スタニスワフ・レムの実質的なデビュー長編と言われる。1951年の作品。完訳版がハヤカワ文庫で出たのは、1981年。当時、既に執筆から30年を経て、宇宙開発の進展などの技術発展によりテクノロジー描写は陳腐化した部分があったという。
そこからさらに25年、執筆から55年を経て読むと、正に古めかしい。ジュール・ベルヌとまではいかないが、宇宙船の仕組を説明するくだりは時代物の風格さえある。また、政治体制に関する描写も55年間の史実を知っている者には却って感慨深く読めてしまうだろう。いろいろな意味で55年間という歳月の重みを感じさせる。
その一方で紛れもなくレムの作品であり、解説にもあるのだが後年のレムの傑作群の片鱗を感じさせる要素が随所に顔を見せる。この作品自体はツングース隕石から説き起こし、未知の文明の痕跡からの解読、そして危機を克服するための金星への旅、そこでの達成されなかった遭遇と繋がり、きちんとストーリーは完結し謎も残らない。
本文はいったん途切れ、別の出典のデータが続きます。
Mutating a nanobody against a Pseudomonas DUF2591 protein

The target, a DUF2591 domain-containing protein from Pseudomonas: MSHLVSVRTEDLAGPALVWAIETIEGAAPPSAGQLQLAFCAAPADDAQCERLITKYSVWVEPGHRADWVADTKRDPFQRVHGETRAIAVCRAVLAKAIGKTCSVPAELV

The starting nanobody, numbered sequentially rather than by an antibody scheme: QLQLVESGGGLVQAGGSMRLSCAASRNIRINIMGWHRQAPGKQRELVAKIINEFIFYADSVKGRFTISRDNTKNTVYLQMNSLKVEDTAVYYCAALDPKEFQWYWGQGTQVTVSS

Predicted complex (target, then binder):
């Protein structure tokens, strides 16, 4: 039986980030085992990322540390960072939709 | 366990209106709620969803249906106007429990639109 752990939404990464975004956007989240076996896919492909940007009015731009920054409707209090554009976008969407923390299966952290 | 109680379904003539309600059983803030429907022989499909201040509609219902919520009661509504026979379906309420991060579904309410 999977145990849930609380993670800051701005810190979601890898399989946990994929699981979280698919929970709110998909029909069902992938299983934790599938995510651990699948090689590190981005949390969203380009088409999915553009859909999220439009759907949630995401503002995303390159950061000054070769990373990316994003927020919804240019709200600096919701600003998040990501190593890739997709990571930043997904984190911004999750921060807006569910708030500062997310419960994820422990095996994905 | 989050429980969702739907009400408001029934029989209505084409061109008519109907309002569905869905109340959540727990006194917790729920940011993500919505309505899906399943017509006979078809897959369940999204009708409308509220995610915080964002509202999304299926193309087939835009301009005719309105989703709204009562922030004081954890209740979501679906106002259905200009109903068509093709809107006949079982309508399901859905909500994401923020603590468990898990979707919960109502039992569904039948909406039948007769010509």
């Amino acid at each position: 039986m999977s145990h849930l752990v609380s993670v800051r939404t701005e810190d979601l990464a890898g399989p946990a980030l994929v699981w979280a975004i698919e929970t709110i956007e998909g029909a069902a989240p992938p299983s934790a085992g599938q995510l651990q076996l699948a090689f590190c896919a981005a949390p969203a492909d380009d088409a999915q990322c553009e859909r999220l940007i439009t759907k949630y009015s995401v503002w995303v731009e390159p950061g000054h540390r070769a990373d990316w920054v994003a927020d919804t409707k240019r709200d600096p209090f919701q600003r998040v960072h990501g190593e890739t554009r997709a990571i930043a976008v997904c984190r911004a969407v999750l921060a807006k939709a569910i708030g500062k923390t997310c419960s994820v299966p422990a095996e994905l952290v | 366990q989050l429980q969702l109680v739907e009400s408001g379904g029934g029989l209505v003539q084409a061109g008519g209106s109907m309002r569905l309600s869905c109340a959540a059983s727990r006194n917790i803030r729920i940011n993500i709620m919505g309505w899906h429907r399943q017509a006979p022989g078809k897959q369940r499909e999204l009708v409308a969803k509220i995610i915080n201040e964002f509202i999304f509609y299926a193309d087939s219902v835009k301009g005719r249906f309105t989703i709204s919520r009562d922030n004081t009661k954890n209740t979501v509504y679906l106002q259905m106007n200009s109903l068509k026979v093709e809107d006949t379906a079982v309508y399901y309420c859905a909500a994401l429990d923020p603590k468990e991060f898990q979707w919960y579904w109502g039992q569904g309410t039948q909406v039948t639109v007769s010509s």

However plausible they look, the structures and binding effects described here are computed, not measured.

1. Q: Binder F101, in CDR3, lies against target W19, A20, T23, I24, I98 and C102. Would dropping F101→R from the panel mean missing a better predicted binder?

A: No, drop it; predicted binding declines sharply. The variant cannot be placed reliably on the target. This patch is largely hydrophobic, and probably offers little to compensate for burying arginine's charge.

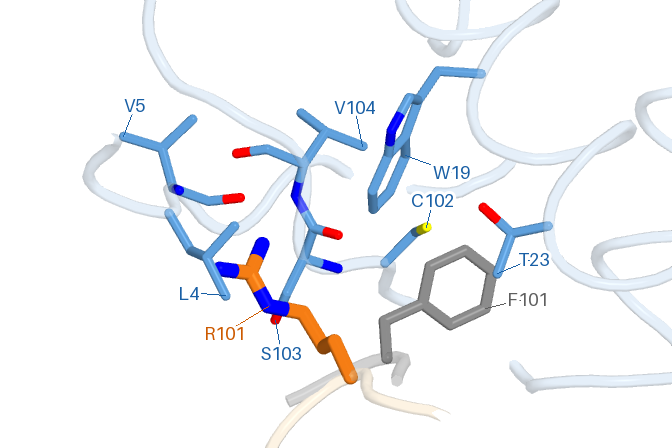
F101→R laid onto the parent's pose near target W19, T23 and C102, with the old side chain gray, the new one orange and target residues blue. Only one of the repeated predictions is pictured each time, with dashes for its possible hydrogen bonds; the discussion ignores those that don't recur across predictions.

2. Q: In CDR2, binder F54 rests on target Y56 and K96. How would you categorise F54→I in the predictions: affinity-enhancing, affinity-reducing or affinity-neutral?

その意味では、「ソラリス」や「無敵号」のような謎を残した余韻はなくさっぱりしたものだ。また「星からの帰還」に見られるような断絶への厳しい認識も、此処では断絶はあるのだが遭遇さえしなかったので厳しく提示されたりはしない。
いろいろな意味で処女長編らしい作品で、若さや未成熟な点を感じさせるが、その一方でレムの出発点としてあるべきものは揃っているように思う。改めて大きな孤高の存在を失ったことを痛感する。ご冥福をお祈りしたい。